• [DATASET CONTENT]:

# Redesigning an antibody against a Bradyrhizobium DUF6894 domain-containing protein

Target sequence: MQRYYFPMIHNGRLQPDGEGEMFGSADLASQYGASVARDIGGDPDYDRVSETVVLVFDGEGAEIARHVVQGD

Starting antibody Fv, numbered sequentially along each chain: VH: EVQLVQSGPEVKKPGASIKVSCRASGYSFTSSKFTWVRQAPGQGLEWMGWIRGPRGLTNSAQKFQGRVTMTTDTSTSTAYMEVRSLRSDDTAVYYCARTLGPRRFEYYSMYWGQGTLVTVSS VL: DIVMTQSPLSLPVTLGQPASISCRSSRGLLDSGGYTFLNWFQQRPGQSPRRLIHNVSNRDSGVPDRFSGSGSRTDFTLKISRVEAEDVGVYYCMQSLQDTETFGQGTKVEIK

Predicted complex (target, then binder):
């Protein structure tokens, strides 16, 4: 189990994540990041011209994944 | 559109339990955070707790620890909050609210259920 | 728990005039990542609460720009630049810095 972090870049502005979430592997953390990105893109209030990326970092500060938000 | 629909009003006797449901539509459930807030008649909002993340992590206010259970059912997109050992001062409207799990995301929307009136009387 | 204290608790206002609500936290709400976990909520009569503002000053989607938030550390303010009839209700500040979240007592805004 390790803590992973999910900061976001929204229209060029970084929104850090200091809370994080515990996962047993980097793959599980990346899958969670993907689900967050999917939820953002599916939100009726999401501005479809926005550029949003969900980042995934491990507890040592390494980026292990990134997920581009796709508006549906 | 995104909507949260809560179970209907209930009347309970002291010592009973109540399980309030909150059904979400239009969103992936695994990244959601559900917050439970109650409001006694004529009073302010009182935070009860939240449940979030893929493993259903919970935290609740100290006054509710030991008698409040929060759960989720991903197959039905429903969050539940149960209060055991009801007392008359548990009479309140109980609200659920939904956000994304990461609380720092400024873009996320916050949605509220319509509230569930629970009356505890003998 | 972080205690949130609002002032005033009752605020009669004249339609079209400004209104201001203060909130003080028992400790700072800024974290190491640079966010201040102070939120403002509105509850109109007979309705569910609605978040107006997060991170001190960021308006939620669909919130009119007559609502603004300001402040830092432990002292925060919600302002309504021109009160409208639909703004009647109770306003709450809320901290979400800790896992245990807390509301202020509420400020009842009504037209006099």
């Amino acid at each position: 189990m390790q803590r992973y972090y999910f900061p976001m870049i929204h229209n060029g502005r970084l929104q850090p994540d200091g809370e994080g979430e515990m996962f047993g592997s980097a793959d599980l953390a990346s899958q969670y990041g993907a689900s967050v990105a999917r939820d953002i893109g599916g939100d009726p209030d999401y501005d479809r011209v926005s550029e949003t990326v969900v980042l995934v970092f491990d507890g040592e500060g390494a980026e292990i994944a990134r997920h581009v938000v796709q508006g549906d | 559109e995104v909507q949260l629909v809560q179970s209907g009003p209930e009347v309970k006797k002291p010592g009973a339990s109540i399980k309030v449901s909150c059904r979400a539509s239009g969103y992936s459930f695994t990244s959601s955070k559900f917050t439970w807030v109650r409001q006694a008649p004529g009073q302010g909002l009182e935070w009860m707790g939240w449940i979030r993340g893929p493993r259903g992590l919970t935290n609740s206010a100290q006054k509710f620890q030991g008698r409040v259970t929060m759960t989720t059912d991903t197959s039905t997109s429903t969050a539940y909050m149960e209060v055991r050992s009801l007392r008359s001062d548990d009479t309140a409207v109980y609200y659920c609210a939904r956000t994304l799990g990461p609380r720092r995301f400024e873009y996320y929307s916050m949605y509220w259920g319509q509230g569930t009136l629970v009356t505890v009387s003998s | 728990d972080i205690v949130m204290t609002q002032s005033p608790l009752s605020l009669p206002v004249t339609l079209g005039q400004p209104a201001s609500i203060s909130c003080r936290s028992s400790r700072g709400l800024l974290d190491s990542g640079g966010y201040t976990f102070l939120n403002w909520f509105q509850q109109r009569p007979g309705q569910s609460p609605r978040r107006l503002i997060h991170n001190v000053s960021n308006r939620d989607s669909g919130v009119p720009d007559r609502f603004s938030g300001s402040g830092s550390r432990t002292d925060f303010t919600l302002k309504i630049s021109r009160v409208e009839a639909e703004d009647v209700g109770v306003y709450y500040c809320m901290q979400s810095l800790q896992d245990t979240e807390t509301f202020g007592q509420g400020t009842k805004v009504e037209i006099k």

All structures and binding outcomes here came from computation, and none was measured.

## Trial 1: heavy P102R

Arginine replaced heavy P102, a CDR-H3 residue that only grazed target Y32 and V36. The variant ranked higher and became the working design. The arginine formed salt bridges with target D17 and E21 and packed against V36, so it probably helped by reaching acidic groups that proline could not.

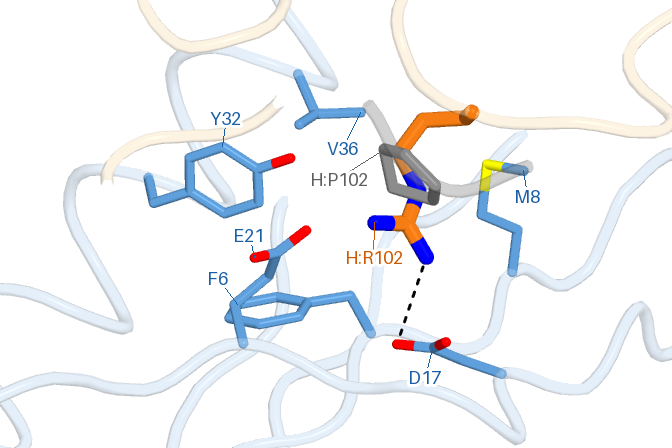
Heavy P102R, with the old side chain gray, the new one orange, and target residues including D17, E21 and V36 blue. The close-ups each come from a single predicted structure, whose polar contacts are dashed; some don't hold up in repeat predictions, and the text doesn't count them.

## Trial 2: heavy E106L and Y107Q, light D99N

• [EXERCISE]: Search the entries for the string "Trial". Copy every line that has it.

• [REPLY TO THE TASK]:
## Trial 1: heavy P102R
## Trial 2: heavy E106L and Y107Q, light D99N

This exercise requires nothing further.